The Book of Mormon is the hottest ticket on Broadway, even before reaping Tonys. I love theater, but had never been to a Broadway show, or New York City, before watching it August 13. I’m not much of a musical afficionado. The few musicals I do know, through film, I know deeply: Singin’ in the Rain, An American in Paris, West Side Story, Grease, and … that may be it. Oh, Purple Rain, but that doesn’t really count. The Les Miserables mania in the late 80s? Pass. Phantom of the Opera? Get the fuck outta here. Wicked? May see it before I die, but wouldn’t recognize a single song.

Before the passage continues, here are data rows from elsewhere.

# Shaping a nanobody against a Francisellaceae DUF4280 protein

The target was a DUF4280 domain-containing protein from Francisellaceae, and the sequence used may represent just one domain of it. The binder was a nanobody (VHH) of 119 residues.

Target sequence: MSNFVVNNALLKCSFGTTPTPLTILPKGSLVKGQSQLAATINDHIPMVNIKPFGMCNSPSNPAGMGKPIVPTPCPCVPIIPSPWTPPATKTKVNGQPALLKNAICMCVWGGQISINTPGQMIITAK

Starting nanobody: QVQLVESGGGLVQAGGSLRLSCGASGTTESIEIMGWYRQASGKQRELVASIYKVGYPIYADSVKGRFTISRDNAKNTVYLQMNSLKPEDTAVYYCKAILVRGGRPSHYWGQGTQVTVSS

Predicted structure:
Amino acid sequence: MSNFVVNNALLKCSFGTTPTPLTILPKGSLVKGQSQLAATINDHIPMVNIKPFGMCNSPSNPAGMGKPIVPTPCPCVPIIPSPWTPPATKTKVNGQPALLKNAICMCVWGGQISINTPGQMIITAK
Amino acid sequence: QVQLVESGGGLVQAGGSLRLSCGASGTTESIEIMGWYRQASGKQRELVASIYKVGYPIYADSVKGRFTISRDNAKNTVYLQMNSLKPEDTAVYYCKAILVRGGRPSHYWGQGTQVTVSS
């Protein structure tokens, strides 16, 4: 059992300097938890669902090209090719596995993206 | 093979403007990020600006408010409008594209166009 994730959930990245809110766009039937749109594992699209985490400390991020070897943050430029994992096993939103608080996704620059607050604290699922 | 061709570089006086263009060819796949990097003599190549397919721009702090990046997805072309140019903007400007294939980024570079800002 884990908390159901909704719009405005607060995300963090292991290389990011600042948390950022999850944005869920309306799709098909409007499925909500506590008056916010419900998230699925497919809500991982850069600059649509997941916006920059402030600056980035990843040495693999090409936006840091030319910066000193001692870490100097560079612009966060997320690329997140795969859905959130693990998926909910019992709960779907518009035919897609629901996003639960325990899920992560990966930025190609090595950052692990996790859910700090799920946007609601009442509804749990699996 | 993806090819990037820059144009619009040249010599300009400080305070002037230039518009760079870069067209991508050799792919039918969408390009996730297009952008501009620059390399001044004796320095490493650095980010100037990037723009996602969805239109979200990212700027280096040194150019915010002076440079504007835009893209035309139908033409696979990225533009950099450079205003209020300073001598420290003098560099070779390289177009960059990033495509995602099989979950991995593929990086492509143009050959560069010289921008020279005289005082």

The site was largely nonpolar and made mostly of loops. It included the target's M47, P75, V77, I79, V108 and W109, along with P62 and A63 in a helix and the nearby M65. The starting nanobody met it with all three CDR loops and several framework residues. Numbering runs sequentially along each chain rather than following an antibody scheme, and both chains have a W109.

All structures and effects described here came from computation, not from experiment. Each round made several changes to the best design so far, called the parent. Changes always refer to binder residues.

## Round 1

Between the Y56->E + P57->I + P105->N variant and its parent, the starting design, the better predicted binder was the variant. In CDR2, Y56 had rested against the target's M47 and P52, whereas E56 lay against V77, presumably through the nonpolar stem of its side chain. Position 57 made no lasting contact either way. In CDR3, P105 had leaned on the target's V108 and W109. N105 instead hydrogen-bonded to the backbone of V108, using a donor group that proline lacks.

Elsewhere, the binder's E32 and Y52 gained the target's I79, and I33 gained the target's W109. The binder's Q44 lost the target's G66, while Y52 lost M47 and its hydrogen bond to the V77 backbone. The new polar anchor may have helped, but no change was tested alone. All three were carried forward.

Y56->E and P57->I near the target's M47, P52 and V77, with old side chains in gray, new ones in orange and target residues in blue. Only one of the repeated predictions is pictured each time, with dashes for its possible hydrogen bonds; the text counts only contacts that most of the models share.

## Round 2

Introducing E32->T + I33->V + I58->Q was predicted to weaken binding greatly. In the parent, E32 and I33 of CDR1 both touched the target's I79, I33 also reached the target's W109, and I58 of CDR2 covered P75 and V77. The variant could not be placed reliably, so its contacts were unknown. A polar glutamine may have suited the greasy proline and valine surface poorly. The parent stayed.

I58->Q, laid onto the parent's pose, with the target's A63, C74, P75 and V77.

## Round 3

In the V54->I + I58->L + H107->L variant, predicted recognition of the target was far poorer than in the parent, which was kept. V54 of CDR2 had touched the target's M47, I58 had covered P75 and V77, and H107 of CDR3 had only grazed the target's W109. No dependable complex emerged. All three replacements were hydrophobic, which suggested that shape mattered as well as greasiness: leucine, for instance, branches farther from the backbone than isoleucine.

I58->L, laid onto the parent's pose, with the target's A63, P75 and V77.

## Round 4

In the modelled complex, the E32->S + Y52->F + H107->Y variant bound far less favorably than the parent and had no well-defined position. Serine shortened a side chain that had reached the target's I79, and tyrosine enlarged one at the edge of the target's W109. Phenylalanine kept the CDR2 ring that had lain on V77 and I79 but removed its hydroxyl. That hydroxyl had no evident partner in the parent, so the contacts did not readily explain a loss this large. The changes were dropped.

I dig theater. I’ve seen nearly 100+ productions at the Oregon Shakespeare Festival over the last 25 years, modern and classical productions. And I’m competitive about being the first audience member to clap. An embarrassing trait during classical recitals in the break between one musical movement to another.
But The Book of Mormon? I’d listened to the soundtrack maybe 20 times before seeing the show, and it’s the first time in my life I’ve owned a soundtrack for a currently running Broadway show.
It does skim ONE problem with regarding religion as stories – it’s okay to let other people follow whatever myths they want. But the evangelism, telling other people what to do, is where the true harm comes in. Why can’t people imbued with the Great Cosmic Answer seem content and happy? Why the need to bully others? Not so much a Mormon trait, but a general lamentation about the self-Elected.
Seeing the production, the script and plot points not conveyed by the songs themselves (though the songs do a great job of moving the story) was a great experience. Inspired acting and direction, catchy tunes, fun choreography. Toward the end of the show, I got teary-eyed from being so happy to be there and see the show with great wit and heart. It was fun watching the show with a friend who didn’t know what to expect. And even knowing what to expect, the show exceeded my hopes.
What I’m saying is: the story of The Book of Mormon really resonated with me. And I want to share its story with you.